Assignment
Transcribe the entries below word for word, beginning at the line with "## 2. Leu32 to Asp" and stopping after the line with "The affinity prediction"; drop all pictures.

Stored data entries

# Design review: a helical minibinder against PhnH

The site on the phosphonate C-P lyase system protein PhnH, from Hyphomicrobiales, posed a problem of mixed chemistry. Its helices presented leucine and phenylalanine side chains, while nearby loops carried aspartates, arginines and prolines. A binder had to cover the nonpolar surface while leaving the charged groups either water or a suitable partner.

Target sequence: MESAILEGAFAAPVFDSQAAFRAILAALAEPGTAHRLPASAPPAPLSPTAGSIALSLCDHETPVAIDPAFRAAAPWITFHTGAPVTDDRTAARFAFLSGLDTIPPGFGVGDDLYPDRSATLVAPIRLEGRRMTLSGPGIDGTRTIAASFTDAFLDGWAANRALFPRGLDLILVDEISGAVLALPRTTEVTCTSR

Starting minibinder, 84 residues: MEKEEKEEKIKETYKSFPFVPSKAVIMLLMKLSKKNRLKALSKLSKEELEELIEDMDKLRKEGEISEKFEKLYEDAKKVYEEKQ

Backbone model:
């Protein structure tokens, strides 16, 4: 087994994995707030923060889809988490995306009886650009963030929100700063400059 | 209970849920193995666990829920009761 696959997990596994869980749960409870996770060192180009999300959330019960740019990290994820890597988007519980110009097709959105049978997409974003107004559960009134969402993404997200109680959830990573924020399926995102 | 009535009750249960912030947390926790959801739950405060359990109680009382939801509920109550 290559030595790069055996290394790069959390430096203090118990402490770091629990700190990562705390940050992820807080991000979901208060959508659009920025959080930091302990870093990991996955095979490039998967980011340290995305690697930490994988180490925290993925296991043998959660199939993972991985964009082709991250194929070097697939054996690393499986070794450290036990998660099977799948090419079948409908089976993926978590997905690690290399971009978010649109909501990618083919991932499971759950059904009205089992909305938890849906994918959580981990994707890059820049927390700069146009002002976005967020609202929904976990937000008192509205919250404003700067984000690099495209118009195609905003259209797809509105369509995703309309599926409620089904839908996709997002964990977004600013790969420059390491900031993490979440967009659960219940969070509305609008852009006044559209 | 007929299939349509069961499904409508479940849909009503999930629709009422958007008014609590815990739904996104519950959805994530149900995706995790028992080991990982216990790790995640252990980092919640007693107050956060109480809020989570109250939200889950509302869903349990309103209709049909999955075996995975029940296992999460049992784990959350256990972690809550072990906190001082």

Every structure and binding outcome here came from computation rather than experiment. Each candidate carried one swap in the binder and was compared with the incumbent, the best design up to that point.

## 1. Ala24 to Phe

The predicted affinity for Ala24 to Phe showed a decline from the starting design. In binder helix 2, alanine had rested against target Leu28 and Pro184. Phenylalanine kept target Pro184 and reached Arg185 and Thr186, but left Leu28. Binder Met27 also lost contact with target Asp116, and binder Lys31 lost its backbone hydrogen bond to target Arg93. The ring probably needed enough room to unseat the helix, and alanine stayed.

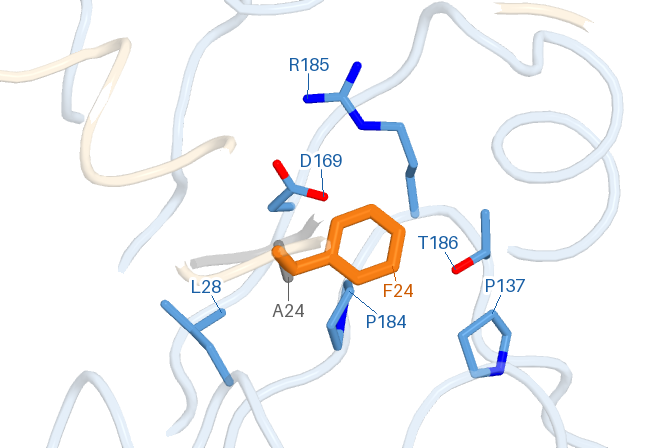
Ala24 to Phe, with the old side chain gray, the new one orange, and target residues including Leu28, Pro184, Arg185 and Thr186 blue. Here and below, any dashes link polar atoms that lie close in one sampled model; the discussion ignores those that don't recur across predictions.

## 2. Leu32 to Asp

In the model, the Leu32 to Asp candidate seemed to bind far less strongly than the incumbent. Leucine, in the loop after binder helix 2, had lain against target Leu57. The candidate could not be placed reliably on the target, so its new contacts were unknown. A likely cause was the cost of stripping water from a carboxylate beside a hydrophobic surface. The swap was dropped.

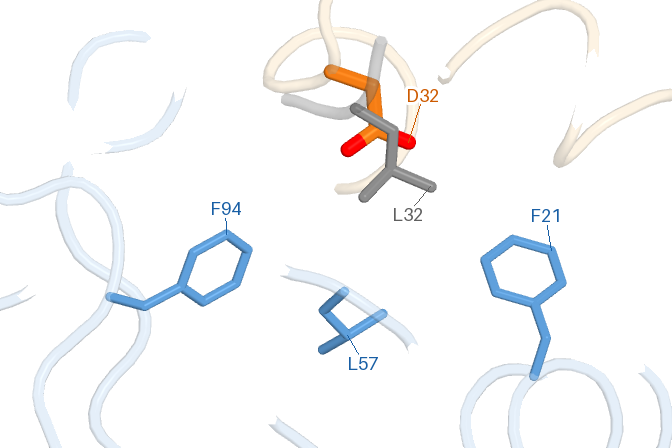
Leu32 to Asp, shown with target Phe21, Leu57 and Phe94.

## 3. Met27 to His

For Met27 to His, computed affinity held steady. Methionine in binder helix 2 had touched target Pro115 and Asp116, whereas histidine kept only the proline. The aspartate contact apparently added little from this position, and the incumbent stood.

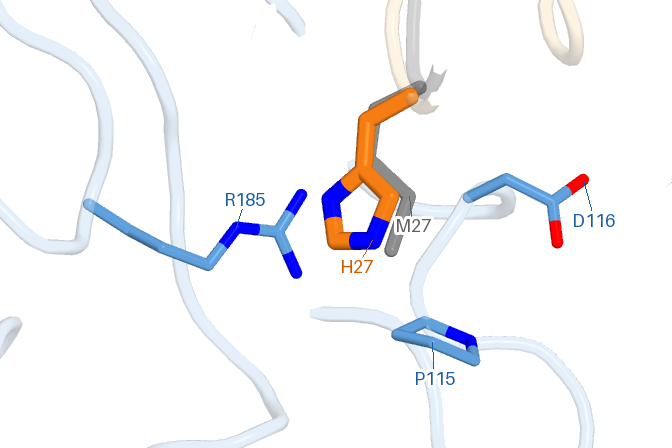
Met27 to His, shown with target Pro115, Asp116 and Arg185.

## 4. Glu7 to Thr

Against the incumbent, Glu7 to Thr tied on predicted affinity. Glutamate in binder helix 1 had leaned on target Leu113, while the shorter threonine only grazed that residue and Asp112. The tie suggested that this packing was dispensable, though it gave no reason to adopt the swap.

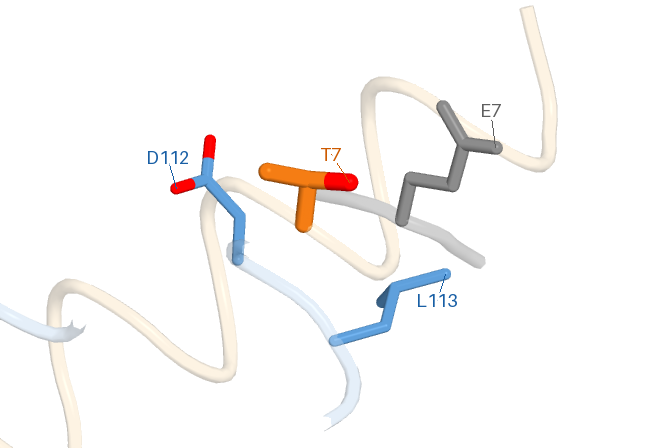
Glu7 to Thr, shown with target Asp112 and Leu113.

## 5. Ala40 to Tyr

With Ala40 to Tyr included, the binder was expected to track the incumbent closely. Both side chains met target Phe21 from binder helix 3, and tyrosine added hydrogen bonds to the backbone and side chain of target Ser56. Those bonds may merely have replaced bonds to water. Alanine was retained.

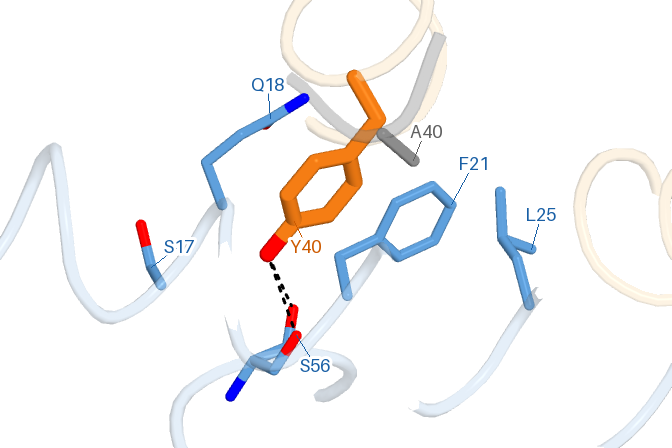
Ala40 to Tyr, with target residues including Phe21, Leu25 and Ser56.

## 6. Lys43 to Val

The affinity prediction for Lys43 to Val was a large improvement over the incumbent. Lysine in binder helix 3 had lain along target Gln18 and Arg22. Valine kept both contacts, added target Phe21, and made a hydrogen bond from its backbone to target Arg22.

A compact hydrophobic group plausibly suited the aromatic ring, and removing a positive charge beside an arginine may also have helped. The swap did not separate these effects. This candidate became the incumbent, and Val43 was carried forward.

Solution to the problem
## 2. Leu32 to Asp

In the model, the Leu32 to Asp candidate seemed to bind far less strongly than the incumbent. Leucine, in the loop after binder helix 2, had lain against target Leu57. The candidate could not be placed reliably on the target, so its new contacts were unknown. A likely cause was the cost of stripping water from a carboxylate beside a hydrophobic surface. The swap was dropped.

Leu32 to Asp, shown with target Phe21, Leu57 and Phe94.

## 3. Met27 to His

For Met27 to His, computed affinity held steady. Methionine in binder helix 2 had touched target Pro115 and Asp116, whereas histidine kept only the proline. The aspartate contact apparently added little from this position, and the incumbent stood.

Met27 to His, shown with target Pro115, Asp116 and Arg185.

## 4. Glu7 to Thr

Against the incumbent, Glu7 to Thr tied on predicted affinity. Glutamate in binder helix 1 had leaned on target Leu113, while the shorter threonine only grazed that residue and Asp112. The tie suggested that this packing was dispensable, though it gave no reason to adopt the swap.

Glu7 to Thr, shown with target Asp112 and Leu113.

## 5. Ala40 to Tyr

With Ala40 to Tyr included, the binder was expected to track the incumbent closely. Both side chains met target Phe21 from binder helix 3, and tyrosine added hydrogen bonds to the backbone and side chain of target Ser56. Those bonds may merely have replaced bonds to water. Alanine was retained.

Ala40 to Tyr, with target residues including Phe21, Leu25 and Ser56.

## 6. Lys43 to Val

The affinity prediction for Lys43 to Val was a large improvement over the incumbent. Lysine in binder helix 3 had lain along target Gln18 and Arg22. Valine kept both contacts, added target Phe21, and made a hydrogen bond from its backbone to target Arg22.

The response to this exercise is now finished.